Records for this exercise START

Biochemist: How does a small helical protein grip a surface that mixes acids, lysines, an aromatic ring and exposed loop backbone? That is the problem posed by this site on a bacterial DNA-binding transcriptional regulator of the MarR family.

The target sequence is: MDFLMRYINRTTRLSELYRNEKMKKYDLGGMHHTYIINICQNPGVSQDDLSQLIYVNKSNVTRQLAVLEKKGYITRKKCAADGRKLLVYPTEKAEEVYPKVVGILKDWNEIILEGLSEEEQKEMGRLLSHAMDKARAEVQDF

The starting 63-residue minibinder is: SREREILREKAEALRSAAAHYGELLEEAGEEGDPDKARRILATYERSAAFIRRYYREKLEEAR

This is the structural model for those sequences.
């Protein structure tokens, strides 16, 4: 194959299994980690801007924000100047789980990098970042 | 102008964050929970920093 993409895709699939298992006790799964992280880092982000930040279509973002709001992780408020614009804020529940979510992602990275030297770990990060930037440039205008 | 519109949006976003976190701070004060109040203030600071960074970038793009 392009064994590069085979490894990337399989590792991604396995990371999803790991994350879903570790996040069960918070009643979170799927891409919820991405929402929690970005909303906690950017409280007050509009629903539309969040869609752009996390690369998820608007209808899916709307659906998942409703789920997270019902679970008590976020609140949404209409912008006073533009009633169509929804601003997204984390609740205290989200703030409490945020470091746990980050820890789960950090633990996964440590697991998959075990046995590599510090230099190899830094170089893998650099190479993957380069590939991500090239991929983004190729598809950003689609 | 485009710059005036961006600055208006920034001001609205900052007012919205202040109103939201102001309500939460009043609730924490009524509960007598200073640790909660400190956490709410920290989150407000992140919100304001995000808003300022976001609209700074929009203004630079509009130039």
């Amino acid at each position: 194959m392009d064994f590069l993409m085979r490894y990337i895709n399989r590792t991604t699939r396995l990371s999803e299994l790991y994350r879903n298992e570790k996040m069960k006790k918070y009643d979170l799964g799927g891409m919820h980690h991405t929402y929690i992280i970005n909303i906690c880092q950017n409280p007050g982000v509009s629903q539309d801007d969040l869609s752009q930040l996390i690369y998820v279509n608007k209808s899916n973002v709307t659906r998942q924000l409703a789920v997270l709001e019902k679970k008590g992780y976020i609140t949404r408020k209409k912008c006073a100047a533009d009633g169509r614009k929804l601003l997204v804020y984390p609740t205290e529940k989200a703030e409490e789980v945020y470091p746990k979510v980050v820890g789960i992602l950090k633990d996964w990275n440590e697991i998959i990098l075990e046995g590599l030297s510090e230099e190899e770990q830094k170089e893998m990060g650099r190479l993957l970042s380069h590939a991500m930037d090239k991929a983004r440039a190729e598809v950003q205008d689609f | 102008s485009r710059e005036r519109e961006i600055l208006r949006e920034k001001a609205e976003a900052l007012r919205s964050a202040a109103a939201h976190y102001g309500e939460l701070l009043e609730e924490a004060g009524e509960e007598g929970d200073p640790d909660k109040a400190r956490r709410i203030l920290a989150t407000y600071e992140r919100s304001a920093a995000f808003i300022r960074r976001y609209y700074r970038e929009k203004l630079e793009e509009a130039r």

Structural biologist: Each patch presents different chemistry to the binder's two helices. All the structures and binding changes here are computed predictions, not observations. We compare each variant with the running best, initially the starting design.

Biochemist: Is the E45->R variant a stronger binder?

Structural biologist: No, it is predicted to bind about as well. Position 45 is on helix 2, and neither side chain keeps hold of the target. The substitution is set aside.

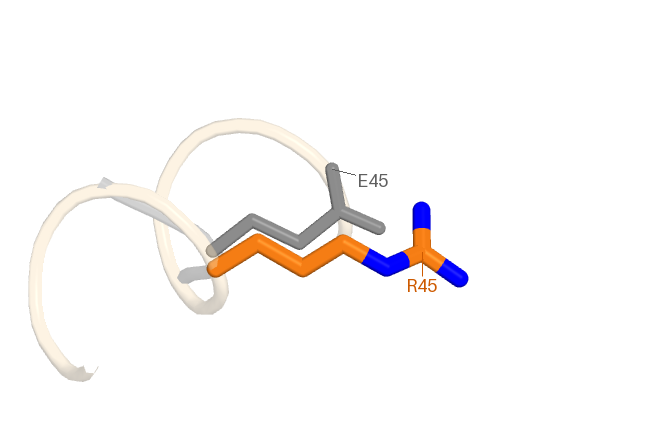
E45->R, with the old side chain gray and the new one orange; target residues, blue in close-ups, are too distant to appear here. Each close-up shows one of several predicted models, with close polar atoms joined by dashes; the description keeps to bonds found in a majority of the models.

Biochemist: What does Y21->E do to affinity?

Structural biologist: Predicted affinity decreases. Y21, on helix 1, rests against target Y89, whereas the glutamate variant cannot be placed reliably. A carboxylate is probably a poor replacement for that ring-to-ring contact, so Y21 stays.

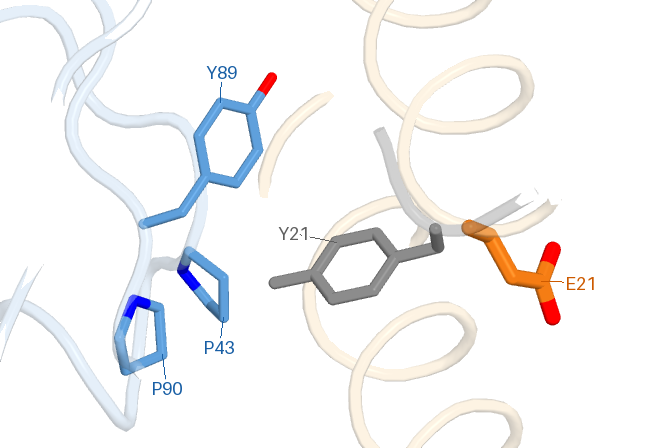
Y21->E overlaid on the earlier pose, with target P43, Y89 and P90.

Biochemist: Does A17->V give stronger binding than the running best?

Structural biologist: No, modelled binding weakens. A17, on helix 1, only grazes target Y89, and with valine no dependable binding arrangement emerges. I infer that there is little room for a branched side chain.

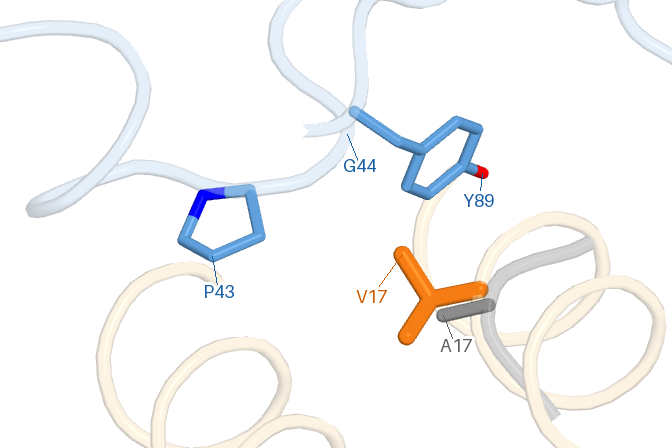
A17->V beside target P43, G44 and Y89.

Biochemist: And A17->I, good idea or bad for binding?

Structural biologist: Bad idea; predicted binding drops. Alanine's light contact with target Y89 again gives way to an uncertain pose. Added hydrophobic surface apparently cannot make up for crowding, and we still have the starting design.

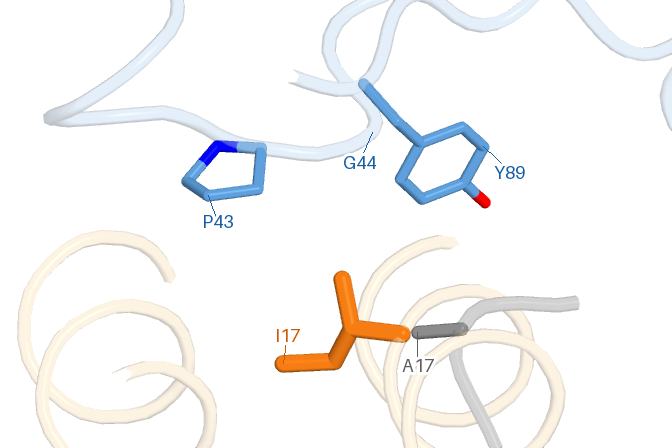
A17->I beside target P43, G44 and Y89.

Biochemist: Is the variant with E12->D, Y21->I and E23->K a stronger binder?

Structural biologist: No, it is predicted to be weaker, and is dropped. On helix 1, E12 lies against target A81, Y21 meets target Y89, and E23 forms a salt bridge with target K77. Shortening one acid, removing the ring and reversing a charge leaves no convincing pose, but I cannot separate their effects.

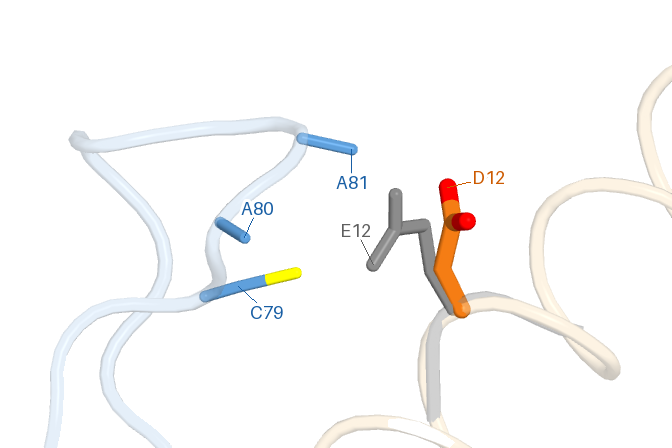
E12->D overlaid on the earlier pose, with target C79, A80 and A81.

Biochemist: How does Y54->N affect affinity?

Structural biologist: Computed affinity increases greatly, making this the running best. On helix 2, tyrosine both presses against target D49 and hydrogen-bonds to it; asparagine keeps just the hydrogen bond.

Records for this exercise END

→ **Exercise goal**
Nothing but the lines from the one holding "Biochemist: Is the variant" through the final line of the records above belongs in the answer, each retyped exactly; omit the pictures.

→ **Answer space**
Biochemist: Is the variant with E12->D, Y21->I and E23->K a stronger binder?

Structural biologist: No, it is predicted to be weaker, and is dropped. On helix 1, E12 lies against target A81, Y21 meets target Y89, and E23 forms a salt bridge with target K77. Shortening one acid, removing the ring and reversing a charge leaves no convincing pose, but I cannot separate their effects.

E12->D overlaid on the earlier pose, with target C79, A80 and A81.

Biochemist: How does Y54->N affect affinity?

Structural biologist: Computed affinity increases greatly, making this the running best. On helix 2, tyrosine both presses against target D49 and hydrogen-bonds to it; asparagine keeps just the hydrogen bond.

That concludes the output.